TASK REQUIREMENTS -> Which lines of the records below contain the word "nanobody"? Report each of them in full.

RECORDS SHOWN ->
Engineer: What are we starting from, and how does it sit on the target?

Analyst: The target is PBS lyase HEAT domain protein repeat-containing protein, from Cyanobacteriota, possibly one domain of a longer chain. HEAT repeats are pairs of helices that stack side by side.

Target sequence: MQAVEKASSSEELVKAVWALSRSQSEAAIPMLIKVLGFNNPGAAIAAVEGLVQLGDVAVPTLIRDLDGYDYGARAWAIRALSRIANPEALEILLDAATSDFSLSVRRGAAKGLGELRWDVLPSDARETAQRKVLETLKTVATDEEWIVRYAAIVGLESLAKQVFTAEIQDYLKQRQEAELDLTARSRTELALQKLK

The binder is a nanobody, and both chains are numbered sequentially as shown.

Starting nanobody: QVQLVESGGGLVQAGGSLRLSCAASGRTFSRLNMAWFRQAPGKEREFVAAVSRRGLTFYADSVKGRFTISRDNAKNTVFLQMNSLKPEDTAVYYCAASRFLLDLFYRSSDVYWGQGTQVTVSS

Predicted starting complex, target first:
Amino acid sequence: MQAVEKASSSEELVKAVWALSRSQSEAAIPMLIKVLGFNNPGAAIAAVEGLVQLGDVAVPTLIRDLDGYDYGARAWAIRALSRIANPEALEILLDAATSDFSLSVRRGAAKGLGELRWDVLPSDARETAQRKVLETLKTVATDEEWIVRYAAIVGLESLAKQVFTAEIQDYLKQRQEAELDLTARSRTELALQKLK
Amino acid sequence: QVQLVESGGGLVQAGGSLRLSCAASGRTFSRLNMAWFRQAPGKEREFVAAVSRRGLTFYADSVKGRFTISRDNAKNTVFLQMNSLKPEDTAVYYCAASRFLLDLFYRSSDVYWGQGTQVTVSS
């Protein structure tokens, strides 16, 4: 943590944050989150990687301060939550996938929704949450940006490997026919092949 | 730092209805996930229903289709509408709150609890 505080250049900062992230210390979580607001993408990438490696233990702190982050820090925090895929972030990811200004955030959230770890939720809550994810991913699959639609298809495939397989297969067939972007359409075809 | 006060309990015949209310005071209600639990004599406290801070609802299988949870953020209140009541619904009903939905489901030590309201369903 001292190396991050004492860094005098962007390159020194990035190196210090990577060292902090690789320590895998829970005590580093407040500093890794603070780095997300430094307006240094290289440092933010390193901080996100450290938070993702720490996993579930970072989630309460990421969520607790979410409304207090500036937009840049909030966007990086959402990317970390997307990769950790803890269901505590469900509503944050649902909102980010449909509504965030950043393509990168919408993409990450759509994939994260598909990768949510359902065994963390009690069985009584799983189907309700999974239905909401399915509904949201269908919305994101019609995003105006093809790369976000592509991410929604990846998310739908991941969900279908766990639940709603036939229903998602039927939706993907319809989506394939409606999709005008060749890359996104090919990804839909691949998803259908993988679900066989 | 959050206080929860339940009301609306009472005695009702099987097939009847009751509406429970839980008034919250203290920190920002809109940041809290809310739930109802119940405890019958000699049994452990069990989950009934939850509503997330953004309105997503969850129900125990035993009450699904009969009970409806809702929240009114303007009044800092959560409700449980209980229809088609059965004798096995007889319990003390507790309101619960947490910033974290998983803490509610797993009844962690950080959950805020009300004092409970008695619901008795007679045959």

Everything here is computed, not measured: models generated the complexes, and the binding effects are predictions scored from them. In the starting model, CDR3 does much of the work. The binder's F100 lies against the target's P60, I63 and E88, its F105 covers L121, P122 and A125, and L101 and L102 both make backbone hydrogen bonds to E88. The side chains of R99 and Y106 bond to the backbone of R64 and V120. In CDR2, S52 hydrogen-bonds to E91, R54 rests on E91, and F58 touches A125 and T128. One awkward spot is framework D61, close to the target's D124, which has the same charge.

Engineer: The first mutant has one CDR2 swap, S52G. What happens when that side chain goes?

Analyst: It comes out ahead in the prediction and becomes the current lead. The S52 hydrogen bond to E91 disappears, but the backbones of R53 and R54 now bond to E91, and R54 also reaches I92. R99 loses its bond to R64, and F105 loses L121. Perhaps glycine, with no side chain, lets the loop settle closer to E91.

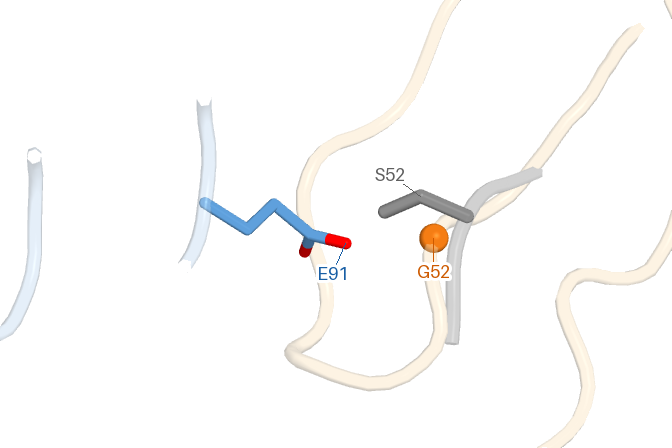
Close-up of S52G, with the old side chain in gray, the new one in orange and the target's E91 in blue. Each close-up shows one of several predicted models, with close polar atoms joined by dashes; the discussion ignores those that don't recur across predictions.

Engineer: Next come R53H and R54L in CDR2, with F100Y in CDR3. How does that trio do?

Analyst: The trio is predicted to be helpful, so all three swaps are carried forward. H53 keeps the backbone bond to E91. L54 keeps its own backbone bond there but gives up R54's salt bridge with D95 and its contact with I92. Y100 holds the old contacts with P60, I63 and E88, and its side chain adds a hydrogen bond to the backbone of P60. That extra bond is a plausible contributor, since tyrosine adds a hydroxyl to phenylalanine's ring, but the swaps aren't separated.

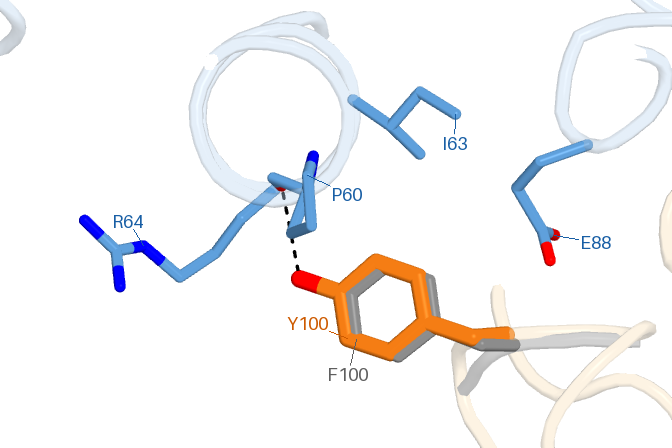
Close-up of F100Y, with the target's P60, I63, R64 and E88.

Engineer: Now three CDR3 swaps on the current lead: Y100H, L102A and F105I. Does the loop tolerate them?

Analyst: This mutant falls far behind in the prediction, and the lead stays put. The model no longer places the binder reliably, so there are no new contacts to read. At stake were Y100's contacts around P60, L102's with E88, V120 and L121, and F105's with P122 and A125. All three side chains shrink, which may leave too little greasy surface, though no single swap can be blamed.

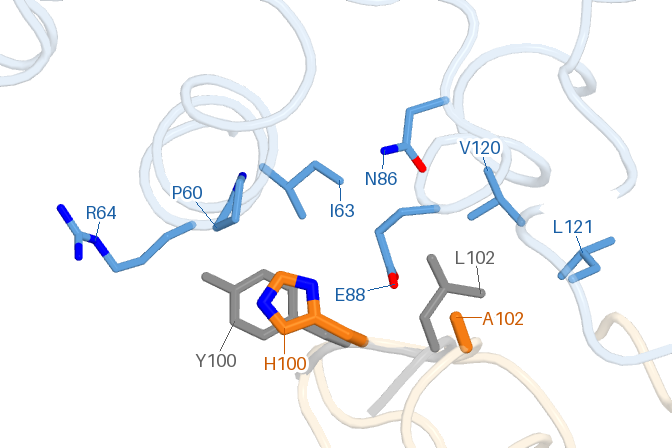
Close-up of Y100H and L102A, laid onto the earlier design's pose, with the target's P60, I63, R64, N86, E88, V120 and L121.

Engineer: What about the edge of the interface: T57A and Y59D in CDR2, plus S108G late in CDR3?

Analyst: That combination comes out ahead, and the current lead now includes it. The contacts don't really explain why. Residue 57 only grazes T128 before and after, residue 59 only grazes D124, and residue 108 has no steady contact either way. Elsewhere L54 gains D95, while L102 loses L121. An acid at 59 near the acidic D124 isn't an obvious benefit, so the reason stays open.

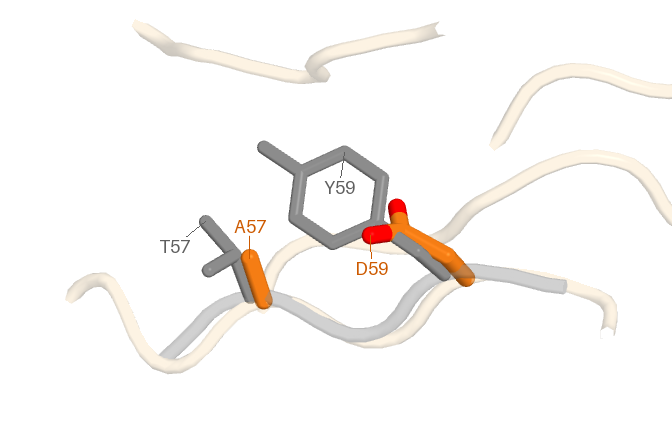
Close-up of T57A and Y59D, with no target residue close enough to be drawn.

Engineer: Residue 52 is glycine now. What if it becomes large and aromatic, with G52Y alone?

TASK OUTPUT ->
The binder is a nanobody, and both chains are numbered sequentially as shown.
Starting nanobody: QVQLVESGGGLVQAGGSLRLSCAASGRTFSRLNMAWFRQAPGKEREFVAAVSRRGLTFYADSVKGRFTISRDNAKNTVFLQMNSLKPEDTAVYYCAASRFLLDLFYRSSDVYWGQGTQVTVSS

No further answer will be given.